The first cracks in the facade of OPEC unity have appeared in the run- up to the ministerial conference that opens in Bali on 21 November. An apparent consensus among Gulf states for a six-month extension of the current production ceiling has been broken by Iran which is calling for a three-month roll-over.

This shorter agreement would leave room for a cut in production during the second quarter of 1995 when demand is likely to slacken with the arrival of spring. Iran is understood to have received little or no support for this proposal.

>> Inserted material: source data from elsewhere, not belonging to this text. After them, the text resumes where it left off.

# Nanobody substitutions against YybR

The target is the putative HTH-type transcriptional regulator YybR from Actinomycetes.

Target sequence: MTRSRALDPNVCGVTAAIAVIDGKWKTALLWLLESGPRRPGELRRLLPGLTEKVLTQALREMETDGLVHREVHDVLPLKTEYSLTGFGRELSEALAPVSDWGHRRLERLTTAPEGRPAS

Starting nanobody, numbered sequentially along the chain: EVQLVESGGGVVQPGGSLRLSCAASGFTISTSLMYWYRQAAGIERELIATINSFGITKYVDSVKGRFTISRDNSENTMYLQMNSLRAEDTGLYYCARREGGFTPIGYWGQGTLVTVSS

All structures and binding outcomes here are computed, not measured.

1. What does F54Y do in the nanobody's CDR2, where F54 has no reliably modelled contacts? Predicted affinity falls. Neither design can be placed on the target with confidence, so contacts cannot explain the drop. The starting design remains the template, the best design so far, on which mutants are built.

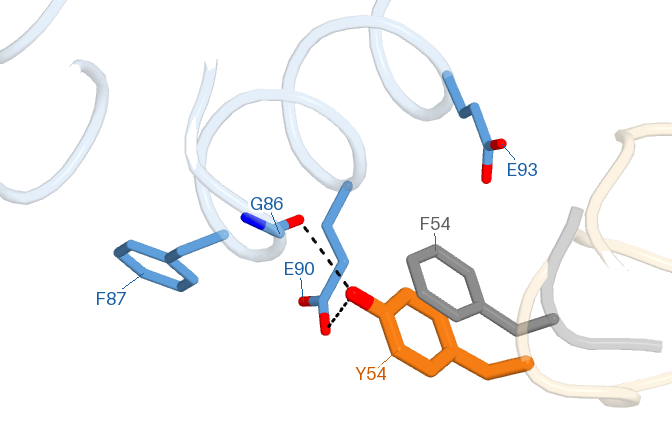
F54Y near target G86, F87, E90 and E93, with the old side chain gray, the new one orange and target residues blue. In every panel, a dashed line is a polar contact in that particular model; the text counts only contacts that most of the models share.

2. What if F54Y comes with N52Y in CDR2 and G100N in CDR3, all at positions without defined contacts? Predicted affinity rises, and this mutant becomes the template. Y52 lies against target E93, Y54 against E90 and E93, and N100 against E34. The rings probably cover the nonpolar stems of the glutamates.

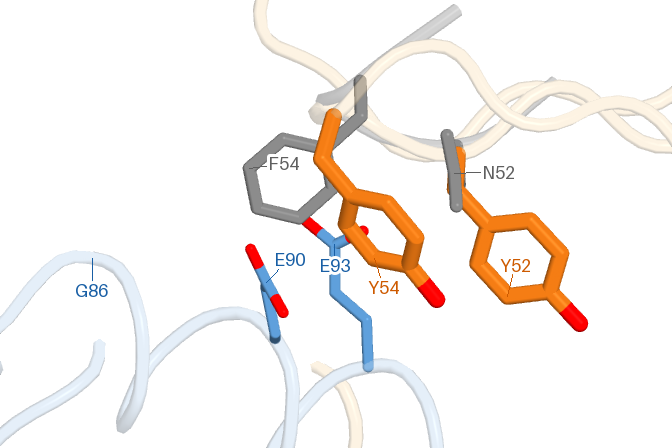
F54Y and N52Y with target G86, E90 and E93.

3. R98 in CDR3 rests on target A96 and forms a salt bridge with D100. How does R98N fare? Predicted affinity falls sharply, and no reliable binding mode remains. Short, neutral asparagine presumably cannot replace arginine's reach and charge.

Prices have firmed in recent weeks and continued OPEC production at around the present 25 million barrels a day (b/d) is expected to lead to higher prices. Analysts agree that higher prices rather than higher production is the shared goal of the leading OPEC states.

Saudi Arabia, in particular, has a vested interest is seeing prices strengthen due to financial pressures, according to the latest monthly report from the London-based Centre for Global Energy Studies (CGES). The centre expects OPEC to settle for a six-month extension of the 24.52 million b/d quota. It says that a shorter period would send the wrong signal to a market already trying to assess the implications of Iraq’s formal recognition of Kuwait’s borders.

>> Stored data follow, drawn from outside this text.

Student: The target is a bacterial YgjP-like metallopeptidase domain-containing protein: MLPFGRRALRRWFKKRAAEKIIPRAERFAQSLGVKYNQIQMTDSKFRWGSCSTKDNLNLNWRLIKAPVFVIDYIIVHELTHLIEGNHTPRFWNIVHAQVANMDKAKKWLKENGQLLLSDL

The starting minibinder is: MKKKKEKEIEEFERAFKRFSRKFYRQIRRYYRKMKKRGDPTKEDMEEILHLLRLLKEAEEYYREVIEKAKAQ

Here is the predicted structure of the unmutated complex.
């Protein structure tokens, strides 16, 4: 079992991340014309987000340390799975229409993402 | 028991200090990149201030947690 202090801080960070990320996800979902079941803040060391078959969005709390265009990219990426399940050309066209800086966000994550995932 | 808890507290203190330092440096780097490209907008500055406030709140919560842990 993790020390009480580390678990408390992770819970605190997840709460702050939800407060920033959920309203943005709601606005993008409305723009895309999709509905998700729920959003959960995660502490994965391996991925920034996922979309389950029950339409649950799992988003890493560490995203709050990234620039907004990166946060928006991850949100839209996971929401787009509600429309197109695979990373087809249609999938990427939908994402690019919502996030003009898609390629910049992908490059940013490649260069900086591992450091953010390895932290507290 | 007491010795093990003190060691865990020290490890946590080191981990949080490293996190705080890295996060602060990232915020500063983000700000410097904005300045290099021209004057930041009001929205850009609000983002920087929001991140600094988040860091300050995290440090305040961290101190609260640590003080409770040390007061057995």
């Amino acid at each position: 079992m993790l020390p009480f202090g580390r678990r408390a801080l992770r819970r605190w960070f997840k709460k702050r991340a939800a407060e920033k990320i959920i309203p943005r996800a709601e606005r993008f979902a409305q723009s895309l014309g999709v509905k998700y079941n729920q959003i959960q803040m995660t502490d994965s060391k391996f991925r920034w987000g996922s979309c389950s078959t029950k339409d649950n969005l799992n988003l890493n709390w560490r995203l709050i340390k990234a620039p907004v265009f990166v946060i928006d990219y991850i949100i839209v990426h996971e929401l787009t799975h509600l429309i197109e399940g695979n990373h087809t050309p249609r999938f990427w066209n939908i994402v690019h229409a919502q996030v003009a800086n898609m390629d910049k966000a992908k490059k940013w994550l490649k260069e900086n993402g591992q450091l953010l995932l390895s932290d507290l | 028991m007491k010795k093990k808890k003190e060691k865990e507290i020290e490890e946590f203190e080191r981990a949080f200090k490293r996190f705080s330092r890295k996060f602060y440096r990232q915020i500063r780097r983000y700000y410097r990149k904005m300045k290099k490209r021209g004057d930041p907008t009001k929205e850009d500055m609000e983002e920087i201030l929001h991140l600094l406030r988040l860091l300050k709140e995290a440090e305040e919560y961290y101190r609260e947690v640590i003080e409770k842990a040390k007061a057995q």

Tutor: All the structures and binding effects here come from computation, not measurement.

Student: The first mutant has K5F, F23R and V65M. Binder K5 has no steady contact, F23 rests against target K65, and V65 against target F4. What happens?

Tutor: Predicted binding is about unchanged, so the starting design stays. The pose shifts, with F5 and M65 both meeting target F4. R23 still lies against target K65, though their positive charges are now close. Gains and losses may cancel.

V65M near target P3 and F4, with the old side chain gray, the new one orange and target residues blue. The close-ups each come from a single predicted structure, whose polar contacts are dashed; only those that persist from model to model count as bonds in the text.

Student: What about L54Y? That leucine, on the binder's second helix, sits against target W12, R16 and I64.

A longer period would send the opposite signal, forcing prices steeply upwards to $25 a barrel by the fourth quarter of 1995, CGES argues. Such high prices would be inimical to the long-term interests of Saudi Arabia, OPEC’s largest producer, the report says.

CGES bases its assessment on the conviction that prices are stronger now because of an increasing shortage of residual crudes. Demand for OPEC oil has increased by 400,000 b/d this year and is due to rise by a further 800,000 b/d in 1995. ‘The market needs more oil from OPEC – it is as simple as that,’ the report says.

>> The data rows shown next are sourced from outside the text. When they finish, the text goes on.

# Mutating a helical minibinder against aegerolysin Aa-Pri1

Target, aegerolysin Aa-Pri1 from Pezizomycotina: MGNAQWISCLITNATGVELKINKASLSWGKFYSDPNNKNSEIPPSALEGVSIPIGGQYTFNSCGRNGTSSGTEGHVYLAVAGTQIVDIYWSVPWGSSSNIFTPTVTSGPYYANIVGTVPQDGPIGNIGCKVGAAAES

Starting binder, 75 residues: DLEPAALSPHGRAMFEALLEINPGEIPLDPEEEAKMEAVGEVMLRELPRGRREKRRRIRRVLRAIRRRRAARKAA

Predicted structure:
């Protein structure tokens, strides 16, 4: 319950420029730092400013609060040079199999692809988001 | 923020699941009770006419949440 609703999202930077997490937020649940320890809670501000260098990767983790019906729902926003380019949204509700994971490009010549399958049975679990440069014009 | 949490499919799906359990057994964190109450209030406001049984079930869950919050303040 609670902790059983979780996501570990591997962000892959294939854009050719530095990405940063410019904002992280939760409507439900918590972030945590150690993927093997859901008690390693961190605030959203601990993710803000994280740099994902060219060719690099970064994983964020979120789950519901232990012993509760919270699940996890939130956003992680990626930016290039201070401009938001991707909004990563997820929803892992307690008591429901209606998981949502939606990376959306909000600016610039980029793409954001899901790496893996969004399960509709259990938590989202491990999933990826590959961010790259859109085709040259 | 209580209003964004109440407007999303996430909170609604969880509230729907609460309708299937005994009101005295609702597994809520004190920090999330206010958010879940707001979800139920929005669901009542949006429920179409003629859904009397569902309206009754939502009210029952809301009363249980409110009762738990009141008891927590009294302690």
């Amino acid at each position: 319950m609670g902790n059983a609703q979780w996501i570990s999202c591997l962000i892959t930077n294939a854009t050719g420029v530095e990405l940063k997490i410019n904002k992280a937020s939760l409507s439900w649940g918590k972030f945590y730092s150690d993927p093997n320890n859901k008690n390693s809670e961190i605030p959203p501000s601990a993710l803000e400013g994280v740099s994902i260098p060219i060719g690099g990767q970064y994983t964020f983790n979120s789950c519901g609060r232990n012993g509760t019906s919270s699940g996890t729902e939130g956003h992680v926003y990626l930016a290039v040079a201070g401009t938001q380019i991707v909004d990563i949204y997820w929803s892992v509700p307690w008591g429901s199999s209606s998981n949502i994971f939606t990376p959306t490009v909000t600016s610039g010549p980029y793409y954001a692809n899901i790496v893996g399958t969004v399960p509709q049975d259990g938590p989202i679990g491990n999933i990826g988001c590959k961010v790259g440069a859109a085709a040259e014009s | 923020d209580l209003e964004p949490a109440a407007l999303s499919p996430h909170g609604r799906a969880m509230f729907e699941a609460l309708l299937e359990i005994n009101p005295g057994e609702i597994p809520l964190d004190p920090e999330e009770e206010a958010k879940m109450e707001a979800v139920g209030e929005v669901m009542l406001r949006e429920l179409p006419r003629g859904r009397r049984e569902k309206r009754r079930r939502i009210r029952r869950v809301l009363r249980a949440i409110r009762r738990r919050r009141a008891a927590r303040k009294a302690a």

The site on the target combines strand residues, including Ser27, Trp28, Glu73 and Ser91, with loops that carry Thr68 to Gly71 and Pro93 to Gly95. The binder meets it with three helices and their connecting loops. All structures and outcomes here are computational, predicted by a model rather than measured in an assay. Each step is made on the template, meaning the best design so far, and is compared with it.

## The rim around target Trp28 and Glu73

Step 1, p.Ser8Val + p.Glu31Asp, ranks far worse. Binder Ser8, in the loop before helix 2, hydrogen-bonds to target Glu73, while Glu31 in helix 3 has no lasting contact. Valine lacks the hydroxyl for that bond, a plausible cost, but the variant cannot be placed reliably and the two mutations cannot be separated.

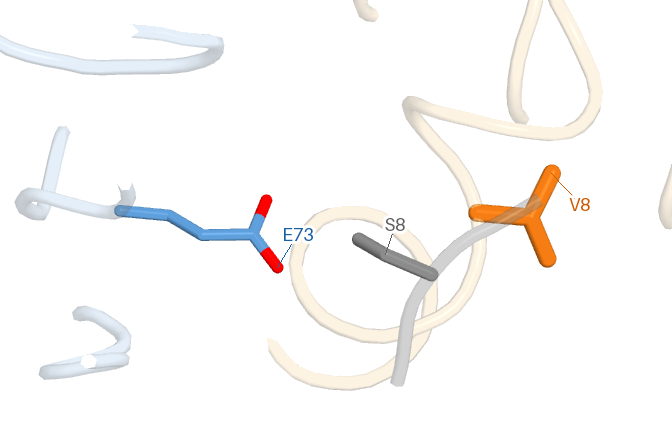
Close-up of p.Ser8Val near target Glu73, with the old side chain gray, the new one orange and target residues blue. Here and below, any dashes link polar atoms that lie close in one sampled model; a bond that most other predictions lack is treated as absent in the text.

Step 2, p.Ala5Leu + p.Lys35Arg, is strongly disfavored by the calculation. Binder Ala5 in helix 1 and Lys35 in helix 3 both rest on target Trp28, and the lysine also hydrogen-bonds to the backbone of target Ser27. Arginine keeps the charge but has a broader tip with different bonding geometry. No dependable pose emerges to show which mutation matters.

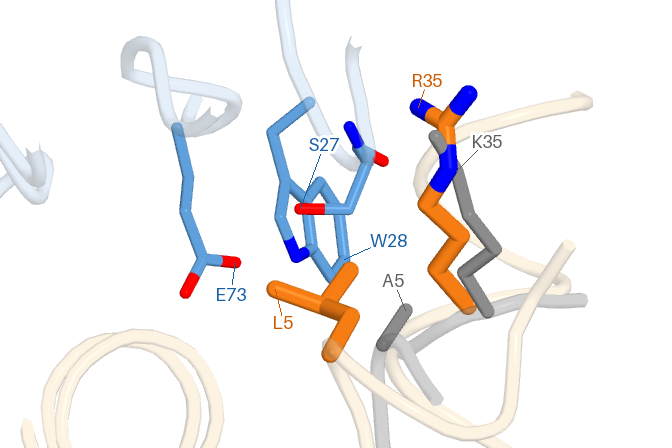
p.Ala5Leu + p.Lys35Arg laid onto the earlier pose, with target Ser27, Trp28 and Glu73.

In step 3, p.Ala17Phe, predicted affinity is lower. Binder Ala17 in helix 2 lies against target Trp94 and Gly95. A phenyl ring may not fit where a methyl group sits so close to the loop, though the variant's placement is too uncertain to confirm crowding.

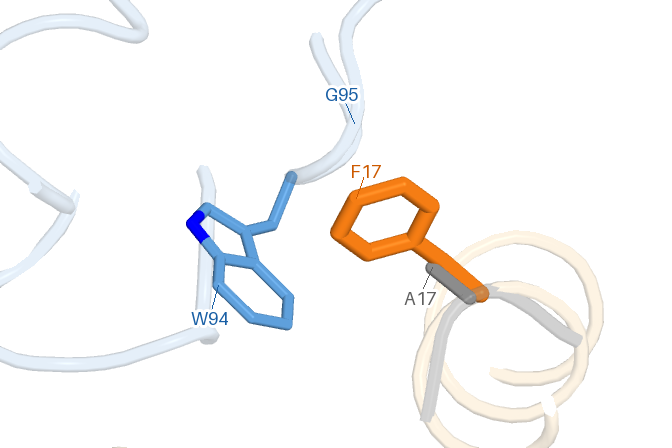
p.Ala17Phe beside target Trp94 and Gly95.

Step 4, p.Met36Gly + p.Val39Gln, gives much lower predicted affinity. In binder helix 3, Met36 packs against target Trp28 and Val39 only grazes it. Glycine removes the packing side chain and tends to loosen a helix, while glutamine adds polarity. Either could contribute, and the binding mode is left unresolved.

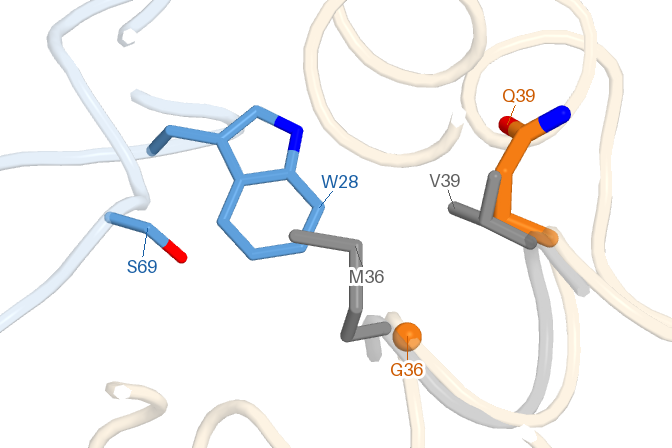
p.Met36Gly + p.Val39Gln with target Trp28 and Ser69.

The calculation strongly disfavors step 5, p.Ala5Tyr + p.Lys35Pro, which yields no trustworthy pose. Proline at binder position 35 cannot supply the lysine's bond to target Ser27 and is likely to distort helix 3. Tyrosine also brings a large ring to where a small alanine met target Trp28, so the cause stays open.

The other outstanding issue facing OPEC in Bali is the selection of a new secretary-general to replace Doctor Subroto of Indonesia who stepped down in June. His post has been filled temporarily by Libyan Energy Minister Abdullah Salem al-Badri. Prime candidates to succeed Subroto are Alirio Parra of Venezuela and Rilwanu Lukman of Nigeria. Both have previously served as OPEC president. Iran has been holding out for its own candidate, former commerce minister Hossein Kazempour-Ardebili, who is Iran’s present representative on the OPEC board of governors.